A Blog Deadline?  No Way!

A Blog Deadline? No Way!

I’m not going to go through each of the programs we watched but I will highlight a few that stood out for me and that sparked debate among the audience.  For most folks, all the segments showing preschoolers doing things that our litigious society would never show them doing – using hammers, saws, and taking apart a giant industrial scale without adult supervision – caused the most stir.  And every time I see these things I wonder if we underestimate our own kids and what they can or can’t do.  I remember learning how to shoot a BB gun when I was around 8 years old and no, I didn’t shoot my eye out.

That's pretty much what I looked like then and what I look like now

That’s pretty much what I looked like then                              and what I look like now

For me, as far as dangerous viewing went I thought the most egregious entry was a program from Thailand called Vitamin News.  In this one they were trying to teach safe practices during a flood and the host quizzes two kids about dos and don’ts.  One kid is giving the right answers and one kid is giving what I imagine are supposed to be glaringly wrong answers.  My problem?  I don’t know if someone who’s not schooled at all in the subject would know which answers were right and which were wrong and it seems that the host nodded and validated BOTH kids.  But maybe in Thailand knowing these things is like my assumption that a preschooler knows shoes don’t go on your head?

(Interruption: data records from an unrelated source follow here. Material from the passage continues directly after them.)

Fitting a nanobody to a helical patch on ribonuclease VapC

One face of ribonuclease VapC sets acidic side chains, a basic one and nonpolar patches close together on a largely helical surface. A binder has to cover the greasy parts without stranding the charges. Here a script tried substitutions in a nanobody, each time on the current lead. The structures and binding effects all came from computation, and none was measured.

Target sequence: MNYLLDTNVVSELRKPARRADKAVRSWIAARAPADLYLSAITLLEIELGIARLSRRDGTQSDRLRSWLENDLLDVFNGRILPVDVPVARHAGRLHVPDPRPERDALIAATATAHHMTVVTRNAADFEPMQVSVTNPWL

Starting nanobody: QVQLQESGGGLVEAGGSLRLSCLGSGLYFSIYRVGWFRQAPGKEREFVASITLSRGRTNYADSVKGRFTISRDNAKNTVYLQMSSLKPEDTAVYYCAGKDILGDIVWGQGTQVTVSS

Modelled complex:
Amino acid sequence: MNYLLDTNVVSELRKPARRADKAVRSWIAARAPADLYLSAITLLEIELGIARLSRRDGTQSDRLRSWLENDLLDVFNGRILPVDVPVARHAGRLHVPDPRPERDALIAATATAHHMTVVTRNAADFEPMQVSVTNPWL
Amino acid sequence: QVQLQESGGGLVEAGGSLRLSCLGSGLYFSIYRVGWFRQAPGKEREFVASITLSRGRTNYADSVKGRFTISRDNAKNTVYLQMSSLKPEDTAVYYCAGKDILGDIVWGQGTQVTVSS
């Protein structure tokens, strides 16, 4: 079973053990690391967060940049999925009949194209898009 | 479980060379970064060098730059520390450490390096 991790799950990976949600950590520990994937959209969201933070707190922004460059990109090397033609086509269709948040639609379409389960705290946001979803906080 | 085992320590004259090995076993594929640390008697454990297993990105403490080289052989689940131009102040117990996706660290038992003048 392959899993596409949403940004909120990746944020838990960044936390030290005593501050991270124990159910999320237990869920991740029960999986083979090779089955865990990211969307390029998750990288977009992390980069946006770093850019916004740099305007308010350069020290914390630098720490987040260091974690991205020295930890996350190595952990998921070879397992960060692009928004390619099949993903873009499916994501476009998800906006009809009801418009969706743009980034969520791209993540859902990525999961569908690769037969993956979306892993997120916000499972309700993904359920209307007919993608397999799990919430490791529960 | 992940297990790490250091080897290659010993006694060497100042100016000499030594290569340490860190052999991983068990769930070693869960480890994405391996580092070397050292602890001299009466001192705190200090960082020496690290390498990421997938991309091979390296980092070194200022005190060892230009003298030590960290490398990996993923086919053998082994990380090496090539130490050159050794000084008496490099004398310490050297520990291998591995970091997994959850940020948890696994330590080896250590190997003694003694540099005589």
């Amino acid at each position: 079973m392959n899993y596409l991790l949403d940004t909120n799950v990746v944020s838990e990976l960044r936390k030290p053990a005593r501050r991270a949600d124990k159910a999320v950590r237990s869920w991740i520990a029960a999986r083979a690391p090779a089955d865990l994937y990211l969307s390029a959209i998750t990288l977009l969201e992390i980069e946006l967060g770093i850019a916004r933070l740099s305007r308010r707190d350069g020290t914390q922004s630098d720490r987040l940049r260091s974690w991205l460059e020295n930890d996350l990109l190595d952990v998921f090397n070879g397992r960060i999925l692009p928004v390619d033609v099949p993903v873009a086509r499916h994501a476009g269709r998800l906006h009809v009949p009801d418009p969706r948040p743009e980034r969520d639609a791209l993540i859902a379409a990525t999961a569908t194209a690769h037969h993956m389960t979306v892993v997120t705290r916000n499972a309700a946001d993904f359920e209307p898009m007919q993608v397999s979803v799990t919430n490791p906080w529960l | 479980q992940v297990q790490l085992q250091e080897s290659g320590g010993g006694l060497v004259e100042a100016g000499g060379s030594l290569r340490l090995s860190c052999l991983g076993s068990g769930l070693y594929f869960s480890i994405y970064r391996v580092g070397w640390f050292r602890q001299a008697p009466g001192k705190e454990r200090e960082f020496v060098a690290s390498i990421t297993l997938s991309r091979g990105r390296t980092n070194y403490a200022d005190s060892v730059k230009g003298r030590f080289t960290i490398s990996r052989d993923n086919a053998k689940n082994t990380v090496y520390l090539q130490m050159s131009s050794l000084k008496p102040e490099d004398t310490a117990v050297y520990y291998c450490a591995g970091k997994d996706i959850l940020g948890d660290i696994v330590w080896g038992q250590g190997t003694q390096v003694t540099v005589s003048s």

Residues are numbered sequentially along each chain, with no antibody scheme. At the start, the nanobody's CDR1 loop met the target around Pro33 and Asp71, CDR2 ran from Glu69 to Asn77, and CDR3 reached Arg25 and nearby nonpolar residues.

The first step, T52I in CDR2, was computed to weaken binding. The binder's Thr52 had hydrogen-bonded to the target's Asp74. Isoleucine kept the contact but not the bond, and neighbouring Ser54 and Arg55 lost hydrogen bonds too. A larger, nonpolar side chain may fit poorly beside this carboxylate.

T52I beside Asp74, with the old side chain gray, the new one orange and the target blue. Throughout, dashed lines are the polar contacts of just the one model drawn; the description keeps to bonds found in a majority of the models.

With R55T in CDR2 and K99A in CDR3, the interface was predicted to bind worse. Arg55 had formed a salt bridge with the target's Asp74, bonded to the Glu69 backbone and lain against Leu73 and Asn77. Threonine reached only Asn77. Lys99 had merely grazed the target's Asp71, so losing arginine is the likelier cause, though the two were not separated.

My favs were a selection from the Netherlands called Sien van Sellingen (  in which a little girl cuts off her grandma’s hair but for all the right reasons.  And The Doll Adventure from Sweden wherein two girls totally trash their baby doll by making it “sick” and feeding it various goo from the kitchen as “medicine.”   And then there was The Pirates from Sweden which I totally want to be on.  A game show that immerses kids in a piratey world and gives them tasks to do and adventures to go on.  In the clip we saw the group of kids had already had several mateys disappear mysteriously.  It was awesome even if one of the tasks they had to do was a glorified pirate game of Jenga.

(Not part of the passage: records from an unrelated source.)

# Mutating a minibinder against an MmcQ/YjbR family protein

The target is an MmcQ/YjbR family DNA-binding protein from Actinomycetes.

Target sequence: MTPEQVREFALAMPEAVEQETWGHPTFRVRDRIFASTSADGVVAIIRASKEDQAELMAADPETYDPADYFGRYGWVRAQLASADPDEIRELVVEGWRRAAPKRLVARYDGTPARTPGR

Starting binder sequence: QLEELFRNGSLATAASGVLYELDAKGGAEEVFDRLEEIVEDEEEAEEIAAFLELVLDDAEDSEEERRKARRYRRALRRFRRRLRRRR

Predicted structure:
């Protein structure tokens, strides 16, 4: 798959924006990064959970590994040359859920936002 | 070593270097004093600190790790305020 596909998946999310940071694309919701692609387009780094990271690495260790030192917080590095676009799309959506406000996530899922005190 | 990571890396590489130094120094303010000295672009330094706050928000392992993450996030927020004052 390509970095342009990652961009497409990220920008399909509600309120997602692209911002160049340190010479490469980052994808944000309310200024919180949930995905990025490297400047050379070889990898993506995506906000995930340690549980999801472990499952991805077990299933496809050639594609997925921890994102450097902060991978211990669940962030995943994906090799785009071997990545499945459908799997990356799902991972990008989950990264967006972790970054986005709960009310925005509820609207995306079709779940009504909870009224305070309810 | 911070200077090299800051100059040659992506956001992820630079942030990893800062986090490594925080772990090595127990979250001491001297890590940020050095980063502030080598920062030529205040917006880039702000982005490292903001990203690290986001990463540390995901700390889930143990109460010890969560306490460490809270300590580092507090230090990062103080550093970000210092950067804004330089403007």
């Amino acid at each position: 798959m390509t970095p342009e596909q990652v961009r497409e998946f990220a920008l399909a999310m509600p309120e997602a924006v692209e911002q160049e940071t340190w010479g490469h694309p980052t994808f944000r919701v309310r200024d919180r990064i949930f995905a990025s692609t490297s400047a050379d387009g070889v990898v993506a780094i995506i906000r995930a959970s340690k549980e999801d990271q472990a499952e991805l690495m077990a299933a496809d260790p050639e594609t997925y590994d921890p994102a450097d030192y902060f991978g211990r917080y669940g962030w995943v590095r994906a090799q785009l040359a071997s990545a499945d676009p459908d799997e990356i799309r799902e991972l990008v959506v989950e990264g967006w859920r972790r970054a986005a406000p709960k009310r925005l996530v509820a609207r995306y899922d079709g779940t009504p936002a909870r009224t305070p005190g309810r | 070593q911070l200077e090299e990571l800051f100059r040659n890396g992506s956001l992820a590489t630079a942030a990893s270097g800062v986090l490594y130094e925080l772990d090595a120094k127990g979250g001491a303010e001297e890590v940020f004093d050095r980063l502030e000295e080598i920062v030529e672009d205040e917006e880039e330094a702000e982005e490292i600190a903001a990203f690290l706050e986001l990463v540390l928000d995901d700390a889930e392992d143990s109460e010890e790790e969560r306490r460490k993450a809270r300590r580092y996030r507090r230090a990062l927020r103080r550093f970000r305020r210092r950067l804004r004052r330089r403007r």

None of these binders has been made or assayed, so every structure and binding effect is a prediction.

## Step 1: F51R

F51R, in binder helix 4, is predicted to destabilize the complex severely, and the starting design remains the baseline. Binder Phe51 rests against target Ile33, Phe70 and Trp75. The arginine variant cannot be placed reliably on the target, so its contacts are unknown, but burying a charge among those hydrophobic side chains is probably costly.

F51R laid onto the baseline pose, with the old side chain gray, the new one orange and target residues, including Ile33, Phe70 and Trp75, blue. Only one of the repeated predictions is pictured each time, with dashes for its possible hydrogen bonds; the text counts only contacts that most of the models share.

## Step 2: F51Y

Man is there anything you can't find on the internet?

Man is there anything you can’t find on the internet?

The most innovative award (from me) had to go to Open Story from Finland.  The concept of the series is that schoolchildren entered a contest by writing open-ended stories.  The best were produced for air with a call for viewer ideas on how to complete the story.  We only saw the beginning but I’m rooting for poor Jimi to learn how to deal with his alcoholic mom and find happiness.  Also, I think I wrote a very very similar story when I was 14.

There were also your fair share of documentary programs about very unique children:  kids with autism (which gave a great view of the autism spectrum), the story of two brothers one of which is confined to a wheelchair with a degenerative disease and a show about boys who believe they should have been girls.

There was also the very controversial, bittersweet and sad Duck, Death and the Tulip from Germany which I thought was really beautiful and others thought was inappropriate.  But you should check out Dade Hayes’ article on this from the New York Times


All in all it was a day of great programming, great company and I’m not gonna lie, my fair share of candy.

Main Takeaway: I wrote a note that says our capitalism stifles us.  How very socialist of me.  These entries definitely brought home how we in the US tend to play it safe and many of our shows have a greater desire to tackle toy shelves than they do tough issues.  There’s nothing wrong with that but I think our kids could handle some meatier content if everyone weren’t so afraid of offending everyone else.

Personal Takeaway:  I so want to be on that pirate show.  Think they take thirty-something contestants who are as short as kids?

Yo ho a pirate’s life for me!

Inappropriate Takeaway:  David said Prix Jeunesse submissions are like beer.  Some are more full-bodied and some are lighter.  And not all of them are for everyone.  Mmm…beer.